How to Find the Median
The median is the middle value of a data set when the values are arranged in order. It's one of the three most common measures of center — alongside the mean and mode — and it has a useful property that the mean doesn't: it ignores extreme values.
What the Median Tells You
The median splits a data set exactly in half. Half the values fall at or below it, and half fall at or above it. That's why it's often described as the "typical" value — it represents the middle of the distribution, not the mathematical average.
This distinction matters when data has outliers. Consider household incomes in a neighborhood where most families earn around $60,000, but one household earns $4,000,000. The mean income gets pulled sharply upward by that one value — it might come out to $250,000, a number that doesn't reflect the experience of anyone actually living there. The median, though, would stay right around $60,000.
This is exactly why income and housing statistics are almost always reported as medians rather than means.
How to Find the Median
Step 1: Sort the values from smallest to largest.
Step 2: If there's an odd number of values, the median is the middle one. If there's an even number, the median is the average of the two middle values.
Odd number of values
Find the median of: 14, 7, 3, 21, 9
Sort: 3, 7, 9, 14, 21
Five values, so the middle is the 3rd one. Median = 9.
Even number of values
Find the median of: 8, 3, 15, 6, 11, 2
Sort: 2, 3, 6, 8, 11, 15
Six values, so the median is the average of the 3rd and 4th:
$$\text{Median} = \frac{6 + 8}{2} = 7$$
Median = 7 — even though 7 doesn't actually appear in the data set.
Finding the middle position
With a large data set it helps to use a formula to locate the middle. For \(n\) values sorted in order:
- If \(n\) is odd, the median is at position \(\dfrac{n+1}{2}\)
- If \(n\) is even, average the values at positions \(\dfrac{n}{2}\) and \(\dfrac{n}{2} + 1\)
For example, with 19 values: position \(\frac{19+1}{2} = 10\) — the 10th value is the median. With 20 values: average positions 10 and 11.
Median vs. Mean
Neither measure is universally better — they answer different questions.
The mean accounts for every value in the data set equally. It's the right choice when the data is roughly symmetric and there are no extreme outliers (test scores, production measurements, etc.).
The median is better when the data is skewed or contains outliers. Real estate prices, salaries, and response times are commonly reported as medians for this reason.
When the mean and median are close together, the data is probably fairly symmetric.
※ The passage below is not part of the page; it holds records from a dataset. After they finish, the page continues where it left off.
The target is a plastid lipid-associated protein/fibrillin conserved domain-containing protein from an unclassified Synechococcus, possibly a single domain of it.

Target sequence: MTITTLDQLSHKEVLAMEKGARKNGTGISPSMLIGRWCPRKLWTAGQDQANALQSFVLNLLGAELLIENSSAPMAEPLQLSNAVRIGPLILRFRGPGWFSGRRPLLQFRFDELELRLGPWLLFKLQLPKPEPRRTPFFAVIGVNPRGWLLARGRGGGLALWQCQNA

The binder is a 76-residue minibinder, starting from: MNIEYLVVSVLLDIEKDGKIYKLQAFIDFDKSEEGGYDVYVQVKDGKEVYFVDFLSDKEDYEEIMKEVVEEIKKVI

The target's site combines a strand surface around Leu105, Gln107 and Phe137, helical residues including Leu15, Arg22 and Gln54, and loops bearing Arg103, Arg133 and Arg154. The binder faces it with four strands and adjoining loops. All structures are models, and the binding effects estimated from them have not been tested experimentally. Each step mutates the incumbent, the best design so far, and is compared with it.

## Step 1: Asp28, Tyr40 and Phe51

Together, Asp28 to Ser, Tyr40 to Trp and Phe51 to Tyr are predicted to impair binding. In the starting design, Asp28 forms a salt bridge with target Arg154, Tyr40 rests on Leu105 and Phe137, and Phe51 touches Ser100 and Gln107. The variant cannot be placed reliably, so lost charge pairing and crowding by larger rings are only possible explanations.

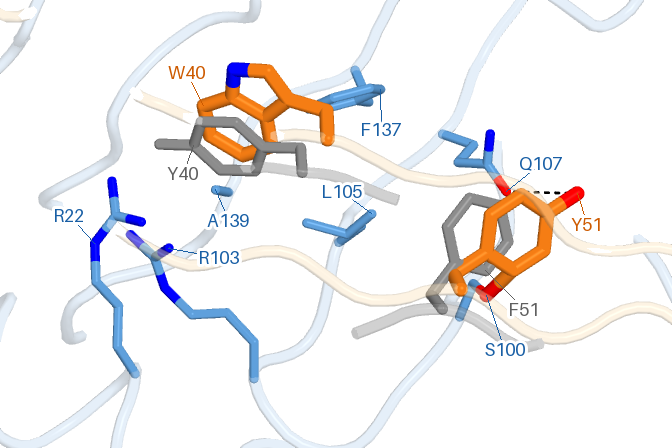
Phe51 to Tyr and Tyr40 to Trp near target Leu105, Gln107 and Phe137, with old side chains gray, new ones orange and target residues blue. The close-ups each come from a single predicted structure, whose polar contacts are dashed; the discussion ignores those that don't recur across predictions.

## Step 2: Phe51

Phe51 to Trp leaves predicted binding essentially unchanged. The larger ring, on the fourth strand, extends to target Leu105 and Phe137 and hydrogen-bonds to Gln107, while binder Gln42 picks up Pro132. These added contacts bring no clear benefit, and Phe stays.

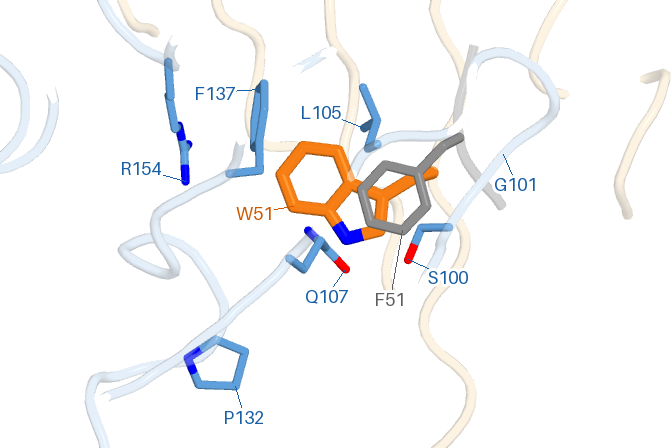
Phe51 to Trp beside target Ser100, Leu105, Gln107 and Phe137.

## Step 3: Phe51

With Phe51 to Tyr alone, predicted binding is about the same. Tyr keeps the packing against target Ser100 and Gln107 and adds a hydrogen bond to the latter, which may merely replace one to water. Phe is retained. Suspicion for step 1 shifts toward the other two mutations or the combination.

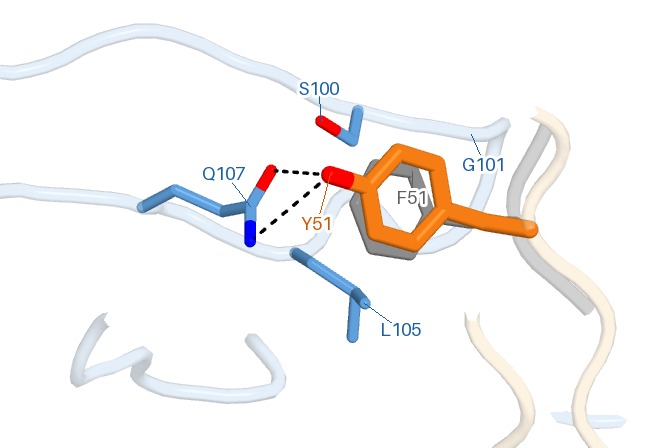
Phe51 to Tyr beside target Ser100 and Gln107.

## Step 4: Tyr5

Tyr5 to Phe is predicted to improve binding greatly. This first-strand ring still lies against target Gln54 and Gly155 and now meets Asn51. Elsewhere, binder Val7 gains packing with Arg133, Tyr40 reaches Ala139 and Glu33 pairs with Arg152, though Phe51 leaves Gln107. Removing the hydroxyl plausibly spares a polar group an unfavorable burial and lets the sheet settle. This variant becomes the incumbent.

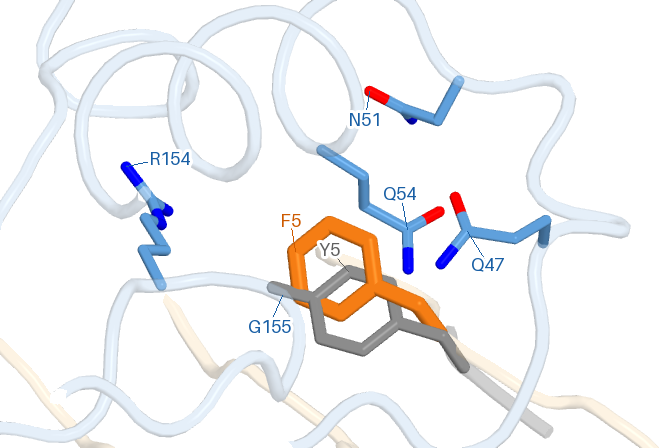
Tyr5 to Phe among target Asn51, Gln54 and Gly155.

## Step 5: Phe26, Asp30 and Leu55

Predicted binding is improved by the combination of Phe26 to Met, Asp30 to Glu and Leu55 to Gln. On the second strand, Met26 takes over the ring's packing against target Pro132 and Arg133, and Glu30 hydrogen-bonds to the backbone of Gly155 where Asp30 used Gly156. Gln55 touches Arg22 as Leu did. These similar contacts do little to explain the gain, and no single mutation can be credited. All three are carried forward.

When they're far apart, that's a sign the distribution is skewed or contains outliers worth investigating.
Practice Problems
1. Find the median of: 5, 12, 3, 8, 7, 19, 1 Show answerSorted: 1, 3, 5, 7, 8, 12, 19. Seven values, middle is the 4th. Median = 7.
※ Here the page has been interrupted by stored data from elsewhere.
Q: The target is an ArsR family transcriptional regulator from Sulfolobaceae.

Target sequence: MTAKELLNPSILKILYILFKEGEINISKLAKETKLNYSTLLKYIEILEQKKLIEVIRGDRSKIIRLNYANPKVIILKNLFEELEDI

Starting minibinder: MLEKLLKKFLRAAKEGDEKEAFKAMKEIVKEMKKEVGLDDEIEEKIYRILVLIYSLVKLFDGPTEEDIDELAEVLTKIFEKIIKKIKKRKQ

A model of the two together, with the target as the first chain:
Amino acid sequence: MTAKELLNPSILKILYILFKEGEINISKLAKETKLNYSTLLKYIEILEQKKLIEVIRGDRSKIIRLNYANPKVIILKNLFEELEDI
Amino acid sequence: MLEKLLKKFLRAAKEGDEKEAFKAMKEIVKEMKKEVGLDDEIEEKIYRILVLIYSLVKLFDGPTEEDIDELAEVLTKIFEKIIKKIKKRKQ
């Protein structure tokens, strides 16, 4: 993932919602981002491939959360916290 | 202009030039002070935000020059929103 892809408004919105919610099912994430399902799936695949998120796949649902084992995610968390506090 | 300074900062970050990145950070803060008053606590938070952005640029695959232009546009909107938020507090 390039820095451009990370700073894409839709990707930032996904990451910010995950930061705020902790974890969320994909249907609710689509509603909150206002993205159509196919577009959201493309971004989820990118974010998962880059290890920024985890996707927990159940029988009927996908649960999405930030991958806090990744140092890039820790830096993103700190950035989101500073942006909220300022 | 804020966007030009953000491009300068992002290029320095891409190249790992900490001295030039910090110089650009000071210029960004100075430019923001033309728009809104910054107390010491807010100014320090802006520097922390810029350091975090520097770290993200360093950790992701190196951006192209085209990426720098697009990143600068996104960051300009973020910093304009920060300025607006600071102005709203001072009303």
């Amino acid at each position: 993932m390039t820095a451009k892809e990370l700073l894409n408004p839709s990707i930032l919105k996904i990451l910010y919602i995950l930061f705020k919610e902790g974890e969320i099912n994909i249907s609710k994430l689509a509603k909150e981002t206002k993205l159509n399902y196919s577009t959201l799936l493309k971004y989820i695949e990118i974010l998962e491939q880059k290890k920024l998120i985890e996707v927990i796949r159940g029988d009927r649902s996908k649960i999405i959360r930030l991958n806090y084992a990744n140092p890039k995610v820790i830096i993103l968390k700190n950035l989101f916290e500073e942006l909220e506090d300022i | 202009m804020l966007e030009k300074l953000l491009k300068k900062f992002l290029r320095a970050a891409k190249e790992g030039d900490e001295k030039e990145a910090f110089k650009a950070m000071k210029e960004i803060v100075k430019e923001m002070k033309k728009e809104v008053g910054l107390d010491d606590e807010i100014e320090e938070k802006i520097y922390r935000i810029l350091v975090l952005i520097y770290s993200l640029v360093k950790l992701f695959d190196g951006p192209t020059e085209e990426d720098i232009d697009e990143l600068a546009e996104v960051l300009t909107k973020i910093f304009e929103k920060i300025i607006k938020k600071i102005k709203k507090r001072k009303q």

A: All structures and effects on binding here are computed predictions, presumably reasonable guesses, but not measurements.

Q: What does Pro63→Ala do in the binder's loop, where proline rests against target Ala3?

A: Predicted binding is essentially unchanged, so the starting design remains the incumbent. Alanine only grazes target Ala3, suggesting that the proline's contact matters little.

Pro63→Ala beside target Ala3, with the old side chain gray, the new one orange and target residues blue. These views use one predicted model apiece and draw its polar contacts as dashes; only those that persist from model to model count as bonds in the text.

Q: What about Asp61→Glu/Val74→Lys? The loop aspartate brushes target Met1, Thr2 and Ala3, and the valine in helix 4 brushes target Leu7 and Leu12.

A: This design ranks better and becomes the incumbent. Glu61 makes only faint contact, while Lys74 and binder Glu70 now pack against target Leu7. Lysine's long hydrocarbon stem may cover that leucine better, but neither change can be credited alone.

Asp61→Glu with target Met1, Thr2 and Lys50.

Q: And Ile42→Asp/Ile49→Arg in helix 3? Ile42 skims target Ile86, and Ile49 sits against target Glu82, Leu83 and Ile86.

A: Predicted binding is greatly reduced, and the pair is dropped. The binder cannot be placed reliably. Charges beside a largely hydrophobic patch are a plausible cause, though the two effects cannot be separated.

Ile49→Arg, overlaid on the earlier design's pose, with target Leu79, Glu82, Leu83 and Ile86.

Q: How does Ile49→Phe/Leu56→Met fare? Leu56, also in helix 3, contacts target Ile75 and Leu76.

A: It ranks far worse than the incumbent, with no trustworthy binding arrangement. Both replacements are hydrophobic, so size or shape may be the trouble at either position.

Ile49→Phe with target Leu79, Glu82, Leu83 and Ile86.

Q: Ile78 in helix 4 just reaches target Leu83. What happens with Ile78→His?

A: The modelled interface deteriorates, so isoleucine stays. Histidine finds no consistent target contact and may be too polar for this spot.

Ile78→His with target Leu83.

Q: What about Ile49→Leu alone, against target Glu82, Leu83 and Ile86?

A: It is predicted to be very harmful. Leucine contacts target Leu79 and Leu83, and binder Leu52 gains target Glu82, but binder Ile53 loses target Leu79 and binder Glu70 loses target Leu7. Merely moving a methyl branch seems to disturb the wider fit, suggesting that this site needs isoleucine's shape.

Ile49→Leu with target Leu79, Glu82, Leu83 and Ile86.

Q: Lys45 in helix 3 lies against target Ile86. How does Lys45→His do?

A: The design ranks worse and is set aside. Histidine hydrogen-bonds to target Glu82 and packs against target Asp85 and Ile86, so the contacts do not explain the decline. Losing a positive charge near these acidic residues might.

2. Find the median of: 44, 17, 62, 8, 31, 55 Show answerSorted: 8, 17, 31, 44, 55, 62. Six values, average the 3rd and 4th: \(\frac{31+44}{2} = 37.5\). Median = 37.5.
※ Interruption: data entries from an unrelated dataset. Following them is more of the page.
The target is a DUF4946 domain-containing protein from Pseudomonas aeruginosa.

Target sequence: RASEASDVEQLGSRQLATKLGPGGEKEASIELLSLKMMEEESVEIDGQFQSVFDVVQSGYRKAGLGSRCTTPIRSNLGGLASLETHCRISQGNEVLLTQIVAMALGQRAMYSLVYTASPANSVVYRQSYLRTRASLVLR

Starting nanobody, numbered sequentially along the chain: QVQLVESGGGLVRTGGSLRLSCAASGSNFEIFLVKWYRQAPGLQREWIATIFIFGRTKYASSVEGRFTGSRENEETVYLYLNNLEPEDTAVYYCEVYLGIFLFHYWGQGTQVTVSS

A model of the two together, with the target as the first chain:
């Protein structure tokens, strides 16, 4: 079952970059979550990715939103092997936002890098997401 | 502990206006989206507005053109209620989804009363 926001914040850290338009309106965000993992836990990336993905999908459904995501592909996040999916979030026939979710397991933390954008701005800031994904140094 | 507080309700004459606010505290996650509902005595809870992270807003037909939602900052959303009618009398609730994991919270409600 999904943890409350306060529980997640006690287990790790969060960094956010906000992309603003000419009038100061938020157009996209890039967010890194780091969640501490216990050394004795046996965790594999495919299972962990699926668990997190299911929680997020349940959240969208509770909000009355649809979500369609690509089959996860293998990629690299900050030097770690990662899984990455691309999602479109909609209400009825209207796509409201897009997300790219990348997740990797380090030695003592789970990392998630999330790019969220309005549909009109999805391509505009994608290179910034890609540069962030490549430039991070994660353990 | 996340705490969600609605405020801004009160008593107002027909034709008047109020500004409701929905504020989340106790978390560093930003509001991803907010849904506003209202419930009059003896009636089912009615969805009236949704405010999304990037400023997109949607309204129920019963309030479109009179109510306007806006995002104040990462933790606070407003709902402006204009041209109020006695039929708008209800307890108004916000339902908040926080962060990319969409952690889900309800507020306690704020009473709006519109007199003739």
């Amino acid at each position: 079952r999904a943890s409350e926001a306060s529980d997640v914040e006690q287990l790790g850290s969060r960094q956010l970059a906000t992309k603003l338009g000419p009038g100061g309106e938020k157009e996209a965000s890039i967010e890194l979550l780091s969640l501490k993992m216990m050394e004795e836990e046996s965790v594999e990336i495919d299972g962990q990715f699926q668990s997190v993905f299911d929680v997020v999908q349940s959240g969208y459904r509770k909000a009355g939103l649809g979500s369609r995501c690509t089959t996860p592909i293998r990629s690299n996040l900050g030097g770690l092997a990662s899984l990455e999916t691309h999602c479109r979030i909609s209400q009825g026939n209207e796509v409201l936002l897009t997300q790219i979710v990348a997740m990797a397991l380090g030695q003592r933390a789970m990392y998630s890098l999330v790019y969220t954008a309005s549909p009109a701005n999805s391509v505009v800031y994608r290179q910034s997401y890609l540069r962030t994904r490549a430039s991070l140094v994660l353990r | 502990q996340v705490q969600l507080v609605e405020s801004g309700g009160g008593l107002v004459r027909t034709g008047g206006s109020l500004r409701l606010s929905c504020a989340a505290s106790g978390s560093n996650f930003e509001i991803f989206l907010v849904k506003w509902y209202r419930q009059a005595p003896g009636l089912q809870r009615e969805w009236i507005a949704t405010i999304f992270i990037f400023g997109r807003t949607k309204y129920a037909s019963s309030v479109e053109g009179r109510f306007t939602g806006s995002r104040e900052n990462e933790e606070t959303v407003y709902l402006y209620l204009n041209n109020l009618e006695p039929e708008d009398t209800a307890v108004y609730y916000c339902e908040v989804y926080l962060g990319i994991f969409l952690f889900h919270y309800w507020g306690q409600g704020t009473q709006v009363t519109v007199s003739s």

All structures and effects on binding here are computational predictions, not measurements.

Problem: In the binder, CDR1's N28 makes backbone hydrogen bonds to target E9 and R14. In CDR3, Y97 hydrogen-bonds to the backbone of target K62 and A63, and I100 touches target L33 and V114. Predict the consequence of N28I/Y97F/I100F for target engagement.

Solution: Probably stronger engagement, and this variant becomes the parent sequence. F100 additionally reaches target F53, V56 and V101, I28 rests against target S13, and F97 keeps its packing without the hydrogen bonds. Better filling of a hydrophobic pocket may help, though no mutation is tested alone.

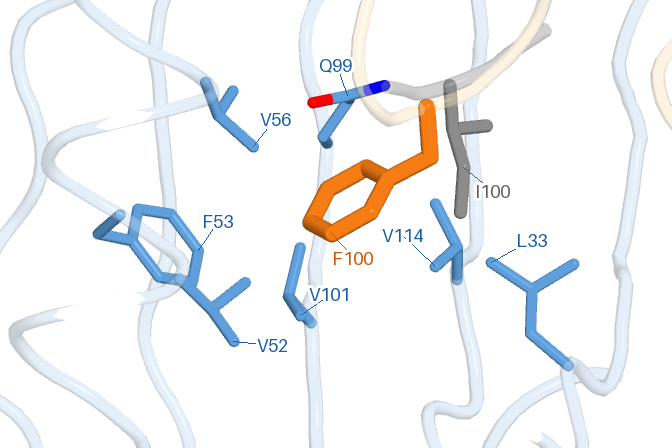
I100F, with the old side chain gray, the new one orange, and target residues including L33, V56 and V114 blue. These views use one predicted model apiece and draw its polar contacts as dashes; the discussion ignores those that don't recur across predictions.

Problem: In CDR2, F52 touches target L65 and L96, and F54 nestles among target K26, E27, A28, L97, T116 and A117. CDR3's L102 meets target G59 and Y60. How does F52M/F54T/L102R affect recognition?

3. A class of 9 students scored: 72, 85, 91, 68, 74, 88, 95, 71, 80. Find the median score. Show answerSorted: 68, 71, 72, 74, 80, 85, 88, 91, 95. Nine values, middle is the 5th. Median = 80.
4. Which measure — mean or median — better represents the typical salary in a company where 10 employees earn $45,000–$55,000 and the CEO earns $2,000,000? Show answerThe median. The CEO's salary is a strong outlier that would pull the mean far above what most employees earn. The median would fall in the $45,000–$55,000 range, which is more representative.
5. The median of five consecutive even integers is 14. What are the five integers? Show answerFive consecutive even integers centered on 14: 10, 12, 14, 16, 18.